**EXERCISE INPUTS**
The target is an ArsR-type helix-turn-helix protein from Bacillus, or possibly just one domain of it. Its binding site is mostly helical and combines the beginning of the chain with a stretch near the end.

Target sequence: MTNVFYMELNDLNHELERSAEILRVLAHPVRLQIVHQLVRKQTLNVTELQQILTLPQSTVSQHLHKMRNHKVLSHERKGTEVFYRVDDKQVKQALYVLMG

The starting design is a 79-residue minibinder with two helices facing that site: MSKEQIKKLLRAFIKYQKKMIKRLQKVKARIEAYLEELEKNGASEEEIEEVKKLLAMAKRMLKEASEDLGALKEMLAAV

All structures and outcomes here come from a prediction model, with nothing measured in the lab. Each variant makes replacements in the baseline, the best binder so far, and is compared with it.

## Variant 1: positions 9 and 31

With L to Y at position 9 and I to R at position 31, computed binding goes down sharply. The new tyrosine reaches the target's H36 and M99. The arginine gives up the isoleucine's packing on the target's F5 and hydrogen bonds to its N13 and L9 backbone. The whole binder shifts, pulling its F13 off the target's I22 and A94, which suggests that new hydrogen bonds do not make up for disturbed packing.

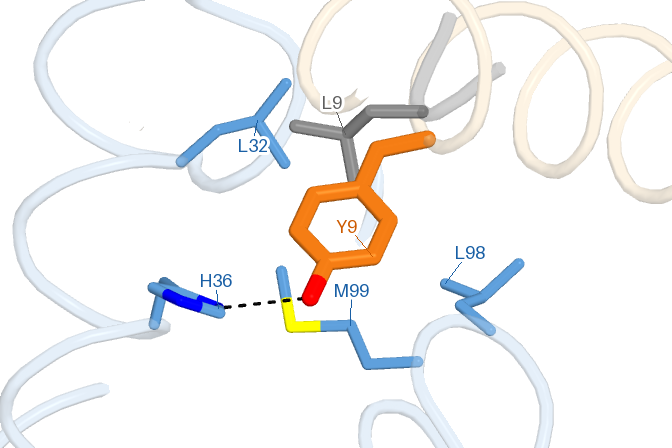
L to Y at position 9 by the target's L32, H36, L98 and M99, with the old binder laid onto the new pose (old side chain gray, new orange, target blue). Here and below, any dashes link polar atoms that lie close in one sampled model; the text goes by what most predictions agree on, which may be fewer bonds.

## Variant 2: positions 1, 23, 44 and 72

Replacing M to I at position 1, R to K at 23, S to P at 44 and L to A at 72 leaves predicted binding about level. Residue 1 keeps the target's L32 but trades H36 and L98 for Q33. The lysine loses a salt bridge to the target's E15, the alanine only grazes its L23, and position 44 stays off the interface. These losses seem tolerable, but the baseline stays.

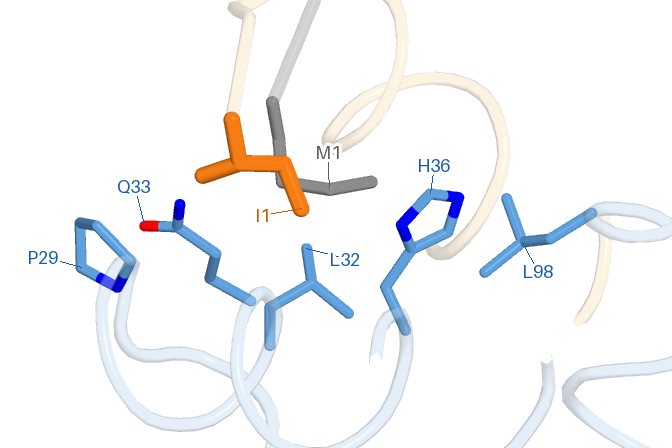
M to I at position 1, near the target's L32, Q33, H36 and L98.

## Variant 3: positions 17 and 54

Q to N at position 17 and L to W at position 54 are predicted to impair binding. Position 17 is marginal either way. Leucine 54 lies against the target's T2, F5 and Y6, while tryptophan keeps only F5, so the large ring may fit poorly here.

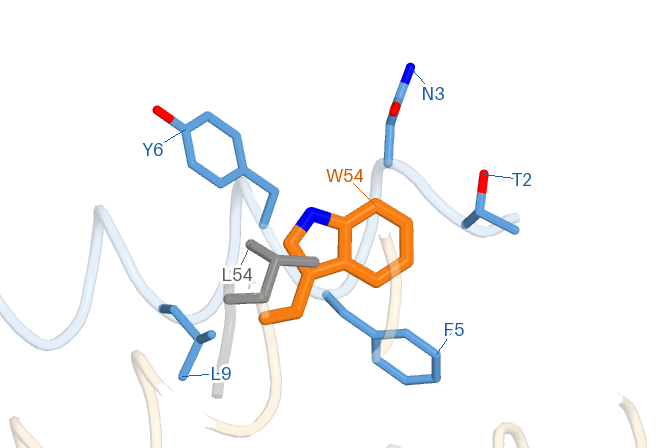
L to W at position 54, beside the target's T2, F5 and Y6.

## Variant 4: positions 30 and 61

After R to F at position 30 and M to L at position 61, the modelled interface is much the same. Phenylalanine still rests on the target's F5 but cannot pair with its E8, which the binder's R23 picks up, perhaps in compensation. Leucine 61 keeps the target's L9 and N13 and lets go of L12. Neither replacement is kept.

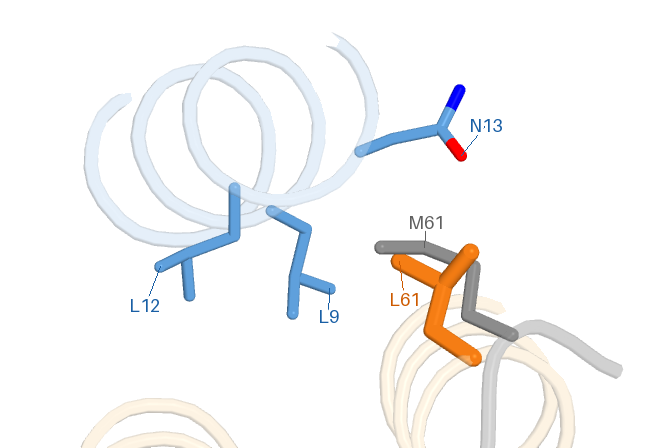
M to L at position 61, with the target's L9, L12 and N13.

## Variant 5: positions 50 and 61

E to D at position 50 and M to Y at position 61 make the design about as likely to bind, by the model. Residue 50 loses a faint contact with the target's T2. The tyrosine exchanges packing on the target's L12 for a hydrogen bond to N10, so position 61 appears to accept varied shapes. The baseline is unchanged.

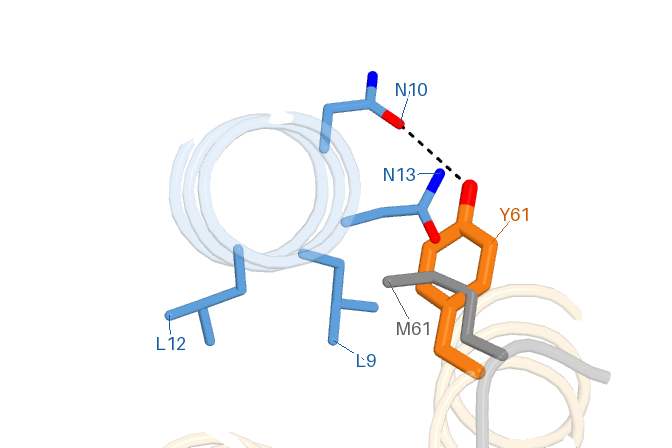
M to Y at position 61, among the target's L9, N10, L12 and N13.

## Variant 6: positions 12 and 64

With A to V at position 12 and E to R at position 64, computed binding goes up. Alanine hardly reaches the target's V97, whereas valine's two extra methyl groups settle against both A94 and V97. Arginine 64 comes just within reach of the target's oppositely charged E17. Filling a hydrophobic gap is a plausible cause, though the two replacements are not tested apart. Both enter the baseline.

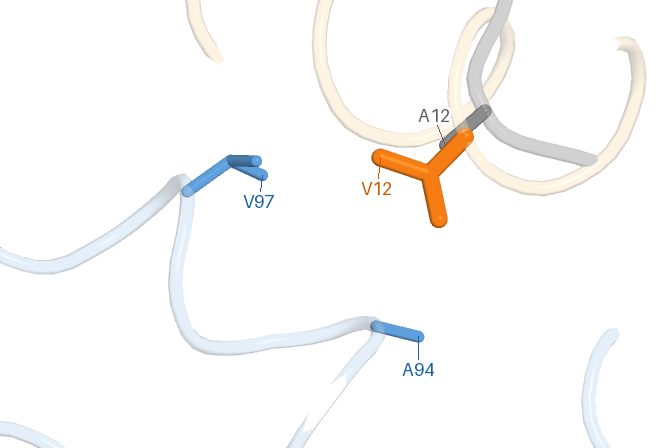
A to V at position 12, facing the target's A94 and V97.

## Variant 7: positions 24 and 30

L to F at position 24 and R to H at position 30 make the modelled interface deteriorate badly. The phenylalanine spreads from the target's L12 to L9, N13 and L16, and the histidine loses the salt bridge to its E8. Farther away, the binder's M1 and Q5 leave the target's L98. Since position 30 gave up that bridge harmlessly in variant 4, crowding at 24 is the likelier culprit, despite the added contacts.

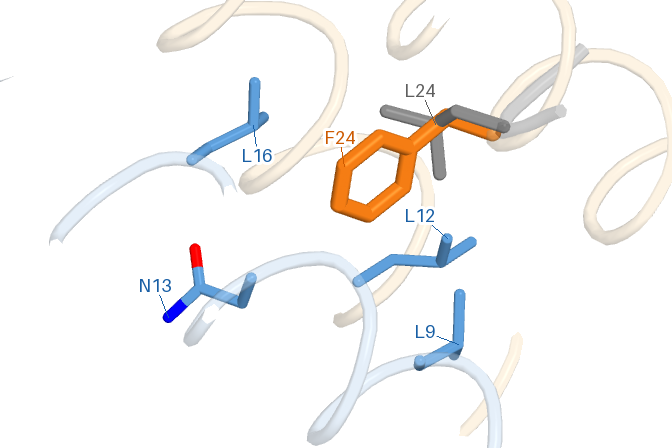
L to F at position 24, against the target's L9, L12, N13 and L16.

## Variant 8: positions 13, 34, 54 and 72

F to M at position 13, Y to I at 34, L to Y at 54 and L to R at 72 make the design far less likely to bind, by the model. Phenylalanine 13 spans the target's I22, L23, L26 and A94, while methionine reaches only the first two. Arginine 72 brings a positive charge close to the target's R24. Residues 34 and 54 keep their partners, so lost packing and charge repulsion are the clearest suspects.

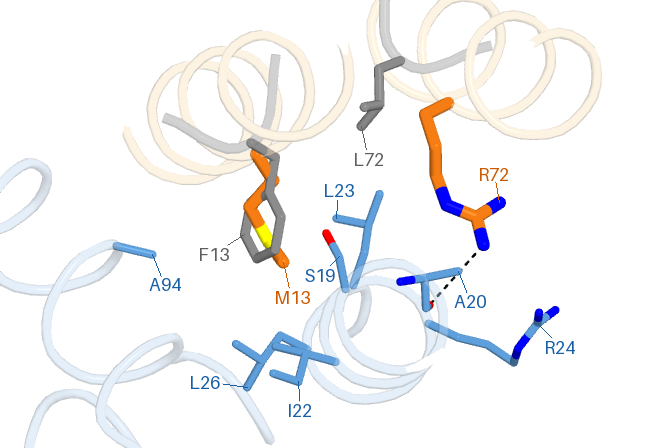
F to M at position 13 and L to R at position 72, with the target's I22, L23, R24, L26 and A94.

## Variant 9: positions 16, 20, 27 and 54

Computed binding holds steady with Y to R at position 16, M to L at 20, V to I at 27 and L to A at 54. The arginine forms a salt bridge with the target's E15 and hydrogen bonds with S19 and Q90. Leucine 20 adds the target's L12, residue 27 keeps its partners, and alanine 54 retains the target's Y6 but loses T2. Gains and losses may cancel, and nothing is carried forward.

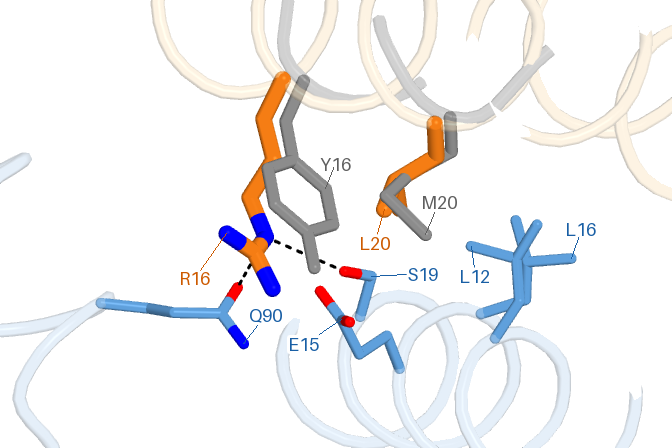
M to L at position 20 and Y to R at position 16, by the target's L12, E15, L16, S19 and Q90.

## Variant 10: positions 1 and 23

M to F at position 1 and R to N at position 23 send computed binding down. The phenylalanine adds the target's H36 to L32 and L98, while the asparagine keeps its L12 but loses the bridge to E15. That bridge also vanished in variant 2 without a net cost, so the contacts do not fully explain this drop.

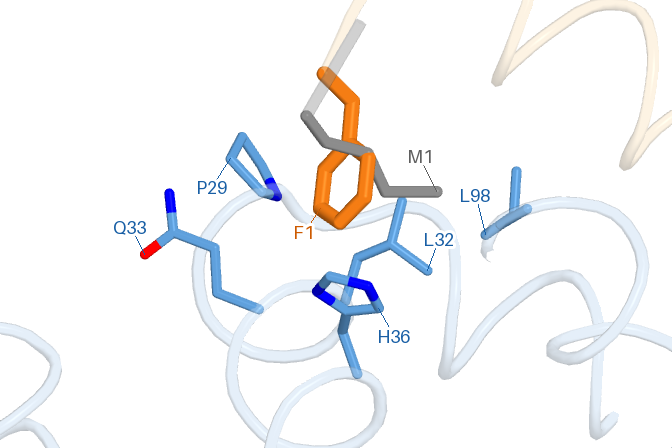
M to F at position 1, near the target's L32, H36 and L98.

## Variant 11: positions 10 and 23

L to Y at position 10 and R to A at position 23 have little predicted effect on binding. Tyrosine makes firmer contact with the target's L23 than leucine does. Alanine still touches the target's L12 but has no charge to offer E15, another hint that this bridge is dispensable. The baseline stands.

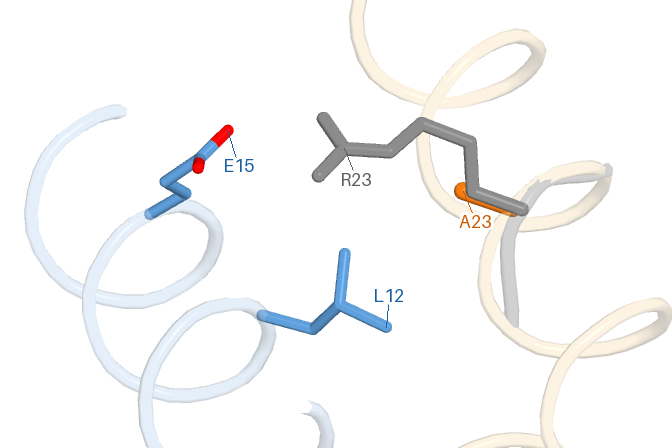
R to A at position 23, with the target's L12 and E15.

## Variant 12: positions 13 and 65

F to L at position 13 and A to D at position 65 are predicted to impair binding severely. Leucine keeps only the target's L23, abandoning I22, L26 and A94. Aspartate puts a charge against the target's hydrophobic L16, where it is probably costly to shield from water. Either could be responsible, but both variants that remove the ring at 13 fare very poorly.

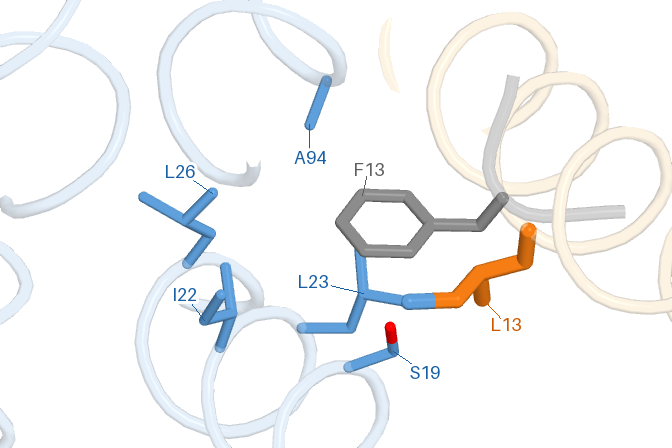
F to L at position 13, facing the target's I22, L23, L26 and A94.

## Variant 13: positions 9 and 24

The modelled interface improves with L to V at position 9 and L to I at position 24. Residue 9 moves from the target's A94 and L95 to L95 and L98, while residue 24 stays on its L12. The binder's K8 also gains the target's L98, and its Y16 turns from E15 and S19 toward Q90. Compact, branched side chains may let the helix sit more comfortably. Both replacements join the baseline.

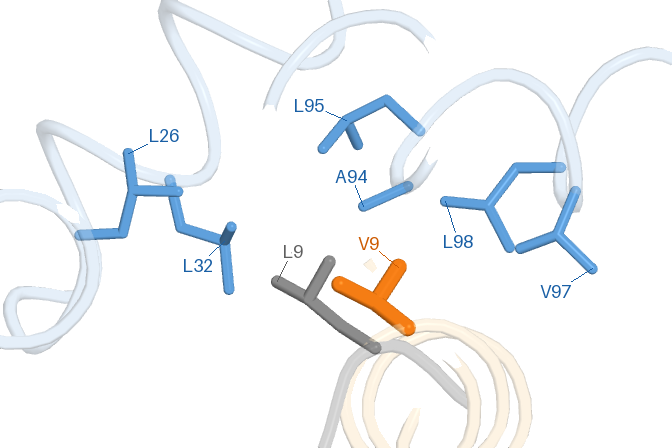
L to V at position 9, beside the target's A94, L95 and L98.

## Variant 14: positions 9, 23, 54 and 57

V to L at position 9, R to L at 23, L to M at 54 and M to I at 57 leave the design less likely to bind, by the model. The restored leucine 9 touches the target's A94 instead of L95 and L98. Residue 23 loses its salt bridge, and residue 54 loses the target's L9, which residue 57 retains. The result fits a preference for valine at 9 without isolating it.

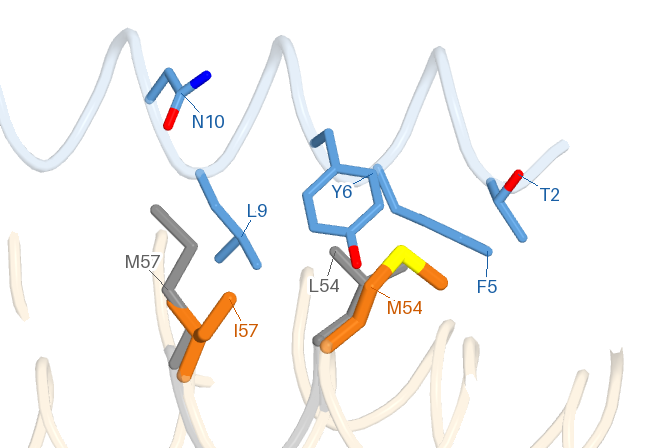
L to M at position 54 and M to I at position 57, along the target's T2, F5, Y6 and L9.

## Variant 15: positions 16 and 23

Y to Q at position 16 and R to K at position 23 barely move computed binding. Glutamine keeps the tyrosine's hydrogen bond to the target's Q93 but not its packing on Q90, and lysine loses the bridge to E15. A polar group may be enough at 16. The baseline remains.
==
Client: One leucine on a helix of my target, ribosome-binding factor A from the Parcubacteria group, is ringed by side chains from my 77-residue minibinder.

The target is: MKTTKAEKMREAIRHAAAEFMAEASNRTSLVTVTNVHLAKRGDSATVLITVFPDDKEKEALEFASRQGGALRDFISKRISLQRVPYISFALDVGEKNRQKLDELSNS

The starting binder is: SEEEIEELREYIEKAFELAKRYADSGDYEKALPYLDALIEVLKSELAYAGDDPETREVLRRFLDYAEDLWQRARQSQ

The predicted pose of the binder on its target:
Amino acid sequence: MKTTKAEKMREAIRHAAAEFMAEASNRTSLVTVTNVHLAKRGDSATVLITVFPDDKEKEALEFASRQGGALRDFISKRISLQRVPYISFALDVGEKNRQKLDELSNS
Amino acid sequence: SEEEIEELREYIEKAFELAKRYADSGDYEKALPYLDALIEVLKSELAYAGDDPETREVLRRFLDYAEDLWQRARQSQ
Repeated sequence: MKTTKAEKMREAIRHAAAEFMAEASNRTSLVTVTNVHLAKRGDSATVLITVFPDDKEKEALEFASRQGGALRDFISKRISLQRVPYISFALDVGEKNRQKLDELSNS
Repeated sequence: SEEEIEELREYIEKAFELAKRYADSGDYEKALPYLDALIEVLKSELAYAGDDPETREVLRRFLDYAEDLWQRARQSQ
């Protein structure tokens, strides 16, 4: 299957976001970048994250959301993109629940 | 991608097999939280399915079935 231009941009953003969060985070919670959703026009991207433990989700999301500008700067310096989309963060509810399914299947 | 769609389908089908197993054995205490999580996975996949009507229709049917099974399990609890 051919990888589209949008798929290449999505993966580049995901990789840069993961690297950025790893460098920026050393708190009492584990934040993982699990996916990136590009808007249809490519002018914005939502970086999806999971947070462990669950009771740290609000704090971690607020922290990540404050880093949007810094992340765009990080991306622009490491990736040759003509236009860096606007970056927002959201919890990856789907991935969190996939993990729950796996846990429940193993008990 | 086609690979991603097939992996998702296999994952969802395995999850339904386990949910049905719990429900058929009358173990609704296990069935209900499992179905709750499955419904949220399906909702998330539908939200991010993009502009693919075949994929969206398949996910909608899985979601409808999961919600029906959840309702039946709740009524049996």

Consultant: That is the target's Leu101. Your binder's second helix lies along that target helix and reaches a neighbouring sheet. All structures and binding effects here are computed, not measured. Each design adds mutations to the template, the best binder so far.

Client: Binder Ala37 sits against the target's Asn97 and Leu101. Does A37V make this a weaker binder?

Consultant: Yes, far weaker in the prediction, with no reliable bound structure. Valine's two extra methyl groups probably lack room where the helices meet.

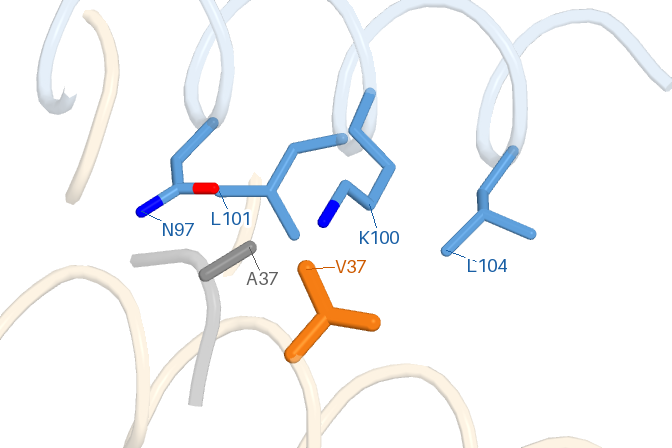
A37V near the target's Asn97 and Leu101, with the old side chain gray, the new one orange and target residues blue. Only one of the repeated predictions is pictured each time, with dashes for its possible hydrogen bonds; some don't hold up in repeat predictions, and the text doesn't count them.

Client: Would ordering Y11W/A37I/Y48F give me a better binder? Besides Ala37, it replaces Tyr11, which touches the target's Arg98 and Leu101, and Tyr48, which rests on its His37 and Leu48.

**PROBLEM**
From the records above, give again only the part that opens with the line containing "## Variant 4: positions 30 and 61" and closes with the line containing "M to L at position 61, with". Keep both ends but drop the pictures.

**SOLUTION TO THE EXERCISE**
## Variant 4: positions 30 and 61

After R to F at position 30 and M to L at position 61, the modelled interface is much the same. Phenylalanine still rests on the target's F5 but cannot pair with its E8, which the binder's R23 picks up, perhaps in compensation. Leucine 61 keeps the target's L9 and N13 and lets go of L12. Neither replacement is kept.

M to L at position 61, with the target's L9, L12 and N13.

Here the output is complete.